FIG. 3 is a schematic sectional view of a multilayer thin film capacitor.

FIG. 4 is a schematic sectional view of a conventional apparatus for forming a multilayer thin film capacitor.

[Explanation of symbols]

 Reference Signs List 1 thin-film electrode formation chamber (electron beam method) 2 plate-shaped fixed mask 3 dielectric thin-film formation chamber (vapor deposition polymerization method) 4 plasma processing tank (microwave or RF) 5 vacuum pump 6 substrate 7 substrate transfer table 8 shutter −

──────────────────────────────────────────────────続 き Continuing on the front page (72) Inventor Hatsuhiko Shibasaki 1006 Kazuma Kadoma, Osaka Prefecture Inside Matsushita Electric Industrial Co., Ltd. (72) Inventor Mikio Haga 1006 Kadoma, Kazuma, Osaka Prefecture Matsushita Electric Industrial Co., Ltd. (56) References JP-A-3-209805 (JP, A) JP-A-62-24507 (JP, A) JP-A-59-188110 (JP, A) JP-A-2-121313 (JP, A) Patent 2965670 (JP, B2) (58) Fields investigated (Int.
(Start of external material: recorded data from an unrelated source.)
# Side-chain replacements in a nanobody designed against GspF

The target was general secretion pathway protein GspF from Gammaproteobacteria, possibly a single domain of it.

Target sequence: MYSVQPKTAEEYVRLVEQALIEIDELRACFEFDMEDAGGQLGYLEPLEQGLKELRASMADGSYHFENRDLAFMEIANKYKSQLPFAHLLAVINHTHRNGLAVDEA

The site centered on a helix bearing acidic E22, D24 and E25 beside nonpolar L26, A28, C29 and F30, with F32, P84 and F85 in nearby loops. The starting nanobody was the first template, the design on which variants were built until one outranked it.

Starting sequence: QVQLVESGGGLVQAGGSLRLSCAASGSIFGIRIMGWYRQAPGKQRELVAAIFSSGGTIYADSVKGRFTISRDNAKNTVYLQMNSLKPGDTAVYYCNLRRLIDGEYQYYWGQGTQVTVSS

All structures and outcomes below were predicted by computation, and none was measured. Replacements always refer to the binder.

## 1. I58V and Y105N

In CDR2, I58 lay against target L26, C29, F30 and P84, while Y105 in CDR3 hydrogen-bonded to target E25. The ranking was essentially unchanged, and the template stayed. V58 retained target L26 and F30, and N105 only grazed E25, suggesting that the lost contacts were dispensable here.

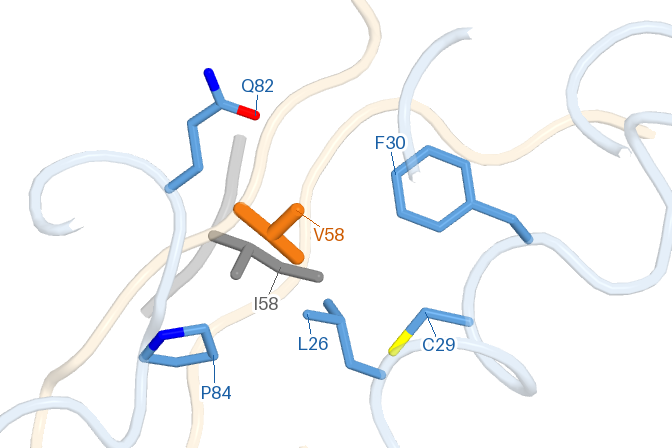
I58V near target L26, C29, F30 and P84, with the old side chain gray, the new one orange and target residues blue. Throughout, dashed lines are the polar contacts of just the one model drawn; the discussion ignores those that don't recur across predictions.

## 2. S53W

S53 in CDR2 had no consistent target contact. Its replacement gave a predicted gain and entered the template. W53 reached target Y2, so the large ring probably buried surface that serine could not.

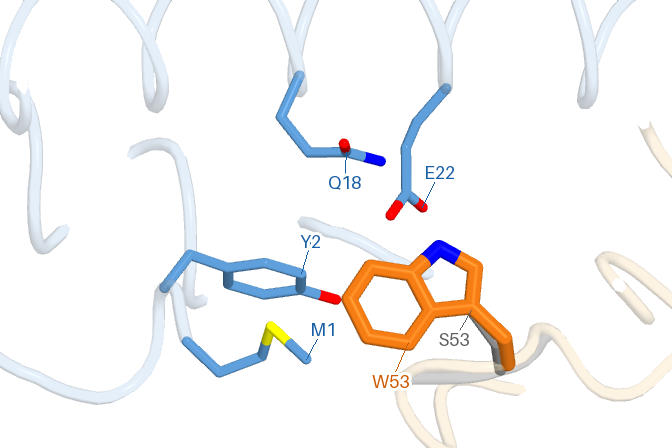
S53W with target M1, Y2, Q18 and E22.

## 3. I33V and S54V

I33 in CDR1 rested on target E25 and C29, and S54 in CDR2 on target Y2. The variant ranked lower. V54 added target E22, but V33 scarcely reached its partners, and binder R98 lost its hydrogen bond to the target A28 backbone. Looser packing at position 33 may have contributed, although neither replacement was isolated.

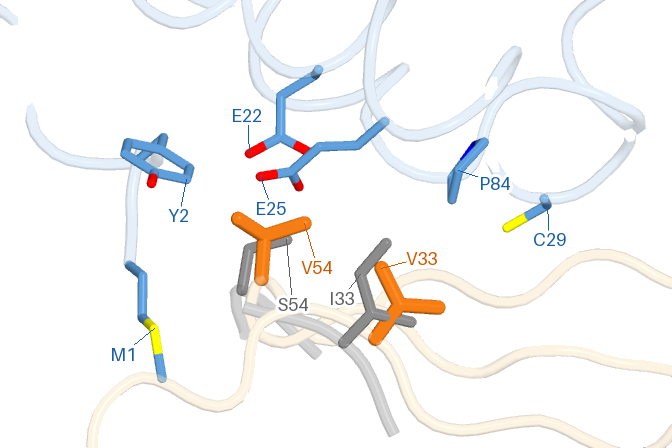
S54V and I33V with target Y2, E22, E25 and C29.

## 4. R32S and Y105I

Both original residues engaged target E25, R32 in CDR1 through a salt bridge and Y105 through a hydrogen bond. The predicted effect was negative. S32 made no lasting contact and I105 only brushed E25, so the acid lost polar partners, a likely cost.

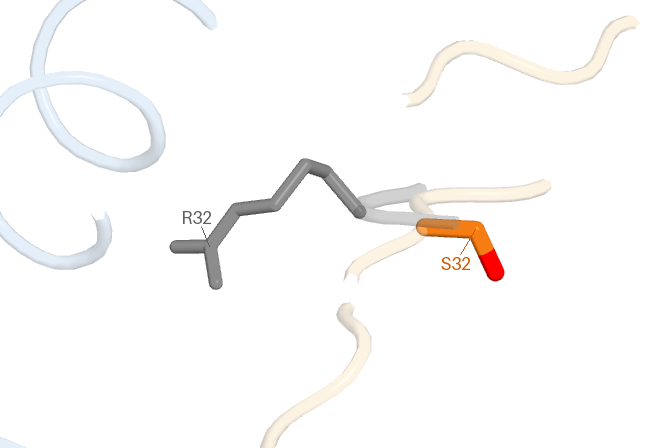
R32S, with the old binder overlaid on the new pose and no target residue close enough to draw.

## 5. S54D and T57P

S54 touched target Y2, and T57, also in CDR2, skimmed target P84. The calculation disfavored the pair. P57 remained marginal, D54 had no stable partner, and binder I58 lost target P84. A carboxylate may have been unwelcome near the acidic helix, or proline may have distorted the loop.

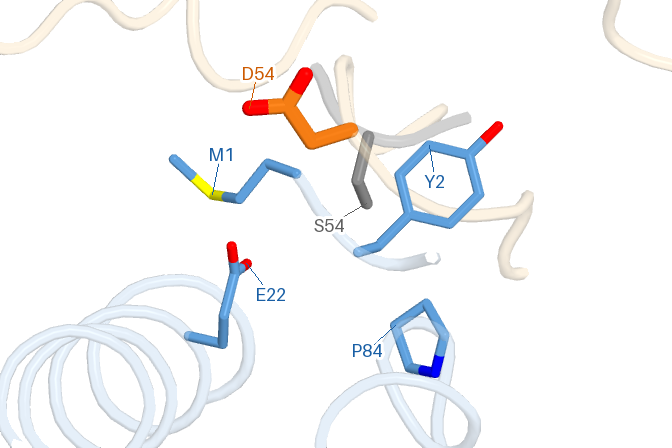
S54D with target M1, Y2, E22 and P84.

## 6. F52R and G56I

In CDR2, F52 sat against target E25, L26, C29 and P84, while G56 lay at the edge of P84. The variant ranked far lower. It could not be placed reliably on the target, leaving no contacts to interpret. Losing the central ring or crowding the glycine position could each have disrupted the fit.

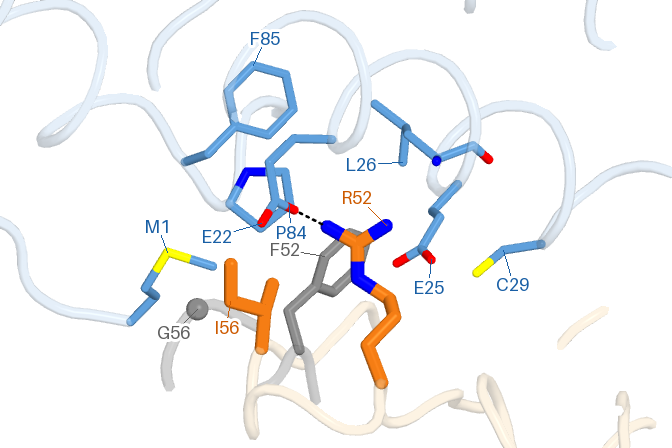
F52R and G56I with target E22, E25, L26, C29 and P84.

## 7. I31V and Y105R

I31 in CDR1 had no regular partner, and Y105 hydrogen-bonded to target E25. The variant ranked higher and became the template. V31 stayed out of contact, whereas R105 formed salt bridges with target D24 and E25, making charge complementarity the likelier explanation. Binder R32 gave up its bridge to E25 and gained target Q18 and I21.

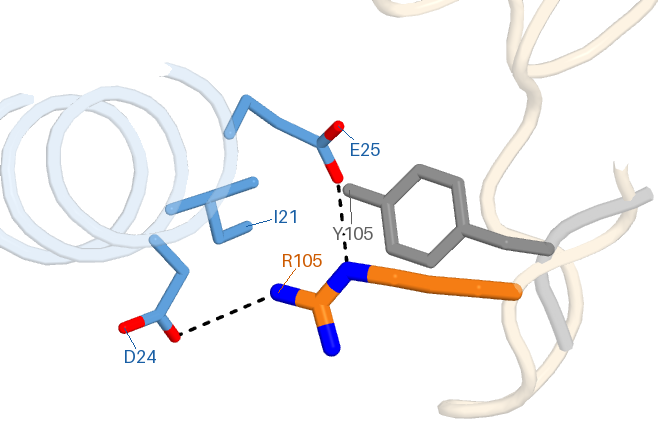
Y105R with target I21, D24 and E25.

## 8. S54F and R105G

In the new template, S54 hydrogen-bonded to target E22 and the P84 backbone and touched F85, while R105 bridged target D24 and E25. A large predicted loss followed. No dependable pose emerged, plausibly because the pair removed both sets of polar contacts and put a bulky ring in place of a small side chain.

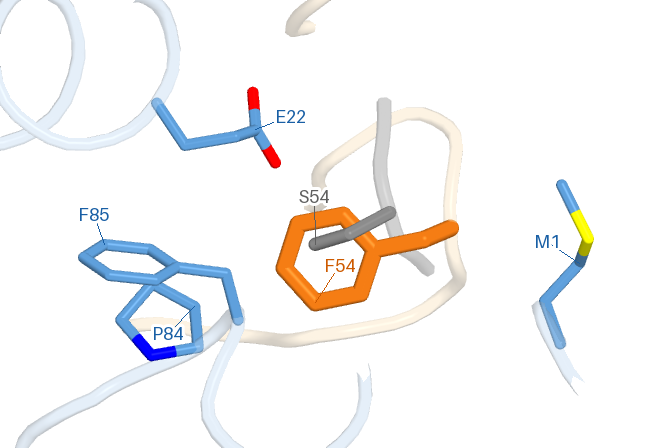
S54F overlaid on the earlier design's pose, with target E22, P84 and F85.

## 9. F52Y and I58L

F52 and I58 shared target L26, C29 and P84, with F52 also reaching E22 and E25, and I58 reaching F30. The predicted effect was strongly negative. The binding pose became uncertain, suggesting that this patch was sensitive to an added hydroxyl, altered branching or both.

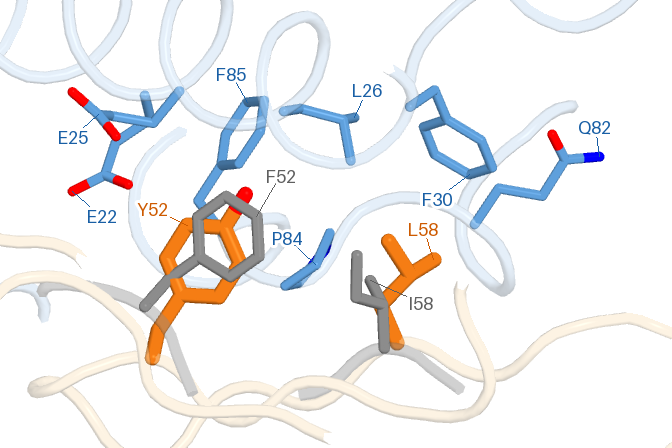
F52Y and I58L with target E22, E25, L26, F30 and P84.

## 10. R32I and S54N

Cl. ⁷ , DB name) H01G 4/00- 4/40 H01G 13/00-13/06

Claims (2)

(57) [Claims] 1. A step of patterning a thin film electrode, a step of patterning an organic dielectric thin film, and a step of irradiating plasma on the entire surface of the substrate under the same pressure and in the same vacuum chamber. A method for manufacturing a multilayer thin film capacitor in which a process is repeated and stacked. 2. The method according to claim 1, wherein the plasma irradiation is microwave plasma.